Additionally, the researchers discovered that fine-tuning with QLoRA is possible on consumer GPUs. They successfully trained a 33-billion parameter model on a 24GB consumer GPU in under 12 hours, all without any loss of performance compared to the 16-bit baseline.

When benchmarked against GPT-4 and human-evaluated scoring, their fine-tuned Guanaco 65B model achieved 99.8% of the performance of ChatGPT (GPT3.5) on the Vicuna benchmark. Remarkably, the Guanaco 33B model, trained on a 24GB consumer GPU, scored 97.8% of ChatGPT's performance level—an impressive result given the limited fine-tuning.

The researchers fully acknowledge that the Vicuna benchmark is useful but also flawed. In asking both GPT-4 and human evaluators to pick preferred answers from language models, they found that GPT-4 would assign higher scores to the system first appearing in the prompts it evaluated. 

Agreement between systems also varied. Human annotators and even the researchers themselves seemed to disagree on preferred responses, and the highest quality models generated the most disagreement on preferred answers across all grading methods. Nonetheless, absent a more robust method of comparing language model performance, the researchers determined that the Vicuna benchmark was still a valuable approach. 

In having human raters and GPT-4 judge model outputs across the 80 prompts in the Vicuna benchmark, both GPT-4 and humans largely preferred Guanaco’s 65B and 33B models to ChatGPT-3.5 Turbo, though the edge was small (a 10-point difference in Elo is about a 1.5% win rate difference).

QLoRA's performance across human and GPT-4 evaluation in various benchmarks, conducted in a tournament-style contest. Photo credit: arXiV

To enable readers to test their own skills judging ChatGPT-3.5 responses versus Guanaco-generated responses, the researchers have made this interactive app available to all.

Implications of QLoRA for the Future of LLMs

The advent of QLoRA could fuel a surge in the development of cutting-edge language models as researchers and consumers no longer need expensive computing resources to produce new models. More importantly, QLoRA's vastly efficient memory requirements could make it possible to fine-tune models on mobile devices—a prospect currently unrealized.

In a milestone moment for AI, researchers believe the vastly more efficient memory requirements offered by QLoRA would enable mobile phones to fine-tune models. While 7-billion parameter models can already run on phones, fine-tuning has not been possible to date. Personalized models and improving performance, all done locally with the benefits of data privacy, would now be possible on an iPhone 12, which the researchers benchmarked as able to finetune 3 million tokens per night. 
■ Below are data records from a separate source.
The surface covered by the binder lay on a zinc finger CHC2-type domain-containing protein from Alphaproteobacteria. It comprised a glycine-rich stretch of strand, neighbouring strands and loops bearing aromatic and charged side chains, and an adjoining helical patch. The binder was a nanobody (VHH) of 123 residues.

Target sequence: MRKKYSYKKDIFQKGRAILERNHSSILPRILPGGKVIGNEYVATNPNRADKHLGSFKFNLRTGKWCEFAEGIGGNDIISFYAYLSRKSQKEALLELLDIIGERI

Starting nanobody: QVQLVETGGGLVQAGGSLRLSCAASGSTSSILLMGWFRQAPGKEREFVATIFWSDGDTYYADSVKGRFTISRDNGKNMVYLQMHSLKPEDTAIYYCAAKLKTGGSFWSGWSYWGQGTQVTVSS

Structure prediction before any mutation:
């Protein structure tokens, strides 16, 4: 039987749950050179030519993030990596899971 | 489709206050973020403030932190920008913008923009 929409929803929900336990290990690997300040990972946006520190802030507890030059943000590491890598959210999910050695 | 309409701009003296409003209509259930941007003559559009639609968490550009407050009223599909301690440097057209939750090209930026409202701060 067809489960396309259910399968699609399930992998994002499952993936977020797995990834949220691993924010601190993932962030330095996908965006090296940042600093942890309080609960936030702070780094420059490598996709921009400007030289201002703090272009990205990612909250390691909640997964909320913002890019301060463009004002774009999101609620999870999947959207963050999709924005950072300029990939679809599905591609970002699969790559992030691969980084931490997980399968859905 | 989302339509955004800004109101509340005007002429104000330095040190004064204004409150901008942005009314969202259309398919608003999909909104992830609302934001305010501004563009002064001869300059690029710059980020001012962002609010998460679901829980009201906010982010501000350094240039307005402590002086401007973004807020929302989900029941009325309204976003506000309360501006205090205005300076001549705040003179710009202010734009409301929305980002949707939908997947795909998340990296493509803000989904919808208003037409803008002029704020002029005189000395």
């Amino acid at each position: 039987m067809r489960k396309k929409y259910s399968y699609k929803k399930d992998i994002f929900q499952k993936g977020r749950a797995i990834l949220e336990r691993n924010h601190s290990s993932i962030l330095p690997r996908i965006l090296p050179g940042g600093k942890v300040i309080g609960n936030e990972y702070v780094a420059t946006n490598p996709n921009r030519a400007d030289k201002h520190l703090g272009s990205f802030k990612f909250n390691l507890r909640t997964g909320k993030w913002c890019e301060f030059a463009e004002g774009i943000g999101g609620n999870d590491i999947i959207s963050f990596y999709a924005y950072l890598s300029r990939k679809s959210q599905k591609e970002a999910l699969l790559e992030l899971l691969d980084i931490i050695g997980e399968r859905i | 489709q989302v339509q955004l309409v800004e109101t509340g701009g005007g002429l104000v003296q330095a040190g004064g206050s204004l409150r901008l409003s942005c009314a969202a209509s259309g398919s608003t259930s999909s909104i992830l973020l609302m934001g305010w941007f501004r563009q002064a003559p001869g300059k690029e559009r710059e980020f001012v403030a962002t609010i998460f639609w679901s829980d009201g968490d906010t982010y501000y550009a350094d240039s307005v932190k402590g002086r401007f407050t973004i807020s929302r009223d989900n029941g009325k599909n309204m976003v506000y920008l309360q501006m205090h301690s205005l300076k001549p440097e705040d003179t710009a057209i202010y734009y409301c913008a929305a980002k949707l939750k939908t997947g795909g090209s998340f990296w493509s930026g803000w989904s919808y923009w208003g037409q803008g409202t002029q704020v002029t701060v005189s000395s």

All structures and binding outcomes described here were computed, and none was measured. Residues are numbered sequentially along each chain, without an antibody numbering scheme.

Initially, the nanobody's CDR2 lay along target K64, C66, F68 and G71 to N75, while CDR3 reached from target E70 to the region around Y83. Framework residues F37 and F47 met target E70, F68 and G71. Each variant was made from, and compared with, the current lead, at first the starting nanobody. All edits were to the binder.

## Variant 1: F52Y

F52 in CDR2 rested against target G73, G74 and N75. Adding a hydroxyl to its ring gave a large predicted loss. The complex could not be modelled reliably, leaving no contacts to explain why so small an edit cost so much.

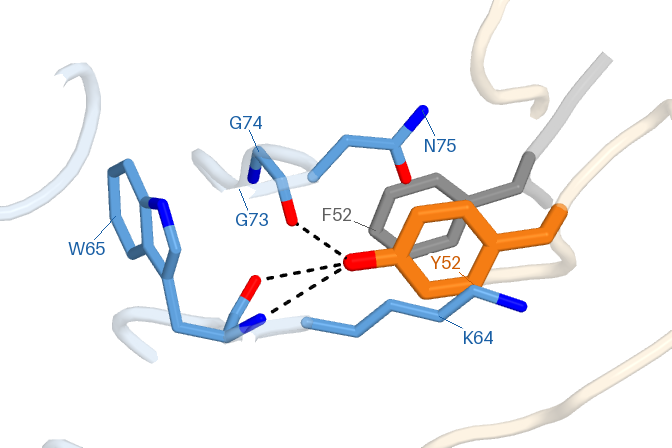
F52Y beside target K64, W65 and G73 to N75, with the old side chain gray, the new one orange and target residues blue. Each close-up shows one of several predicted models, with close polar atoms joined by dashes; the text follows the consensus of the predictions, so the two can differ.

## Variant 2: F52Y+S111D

Open-source advocates should have much to cheer for. In his leaked Google memo, AI engineer Luke Sernau wrote that “being able to personalize a language model in a few hours on consumer hardware is a big deal, particularly for aspirations that involve incorporating new and diverse knowledge in near real-time.” That future may be arriving mere months after Sernau’s memo.

In a testament to the rapid strides of the open-source community, QLoRA's 4-bit quantization is now available in Hugging Face transformers. This feature allows every model to operate at 4-bit with just a command line change. 

Embracing the potential of this innovation, Andrej Karpathy, OpenAI lead researcher and former head of Tesla AI, succinctly encapsulated the sentiment of the AI community: “Wow, very nice ‘full-stack’ release.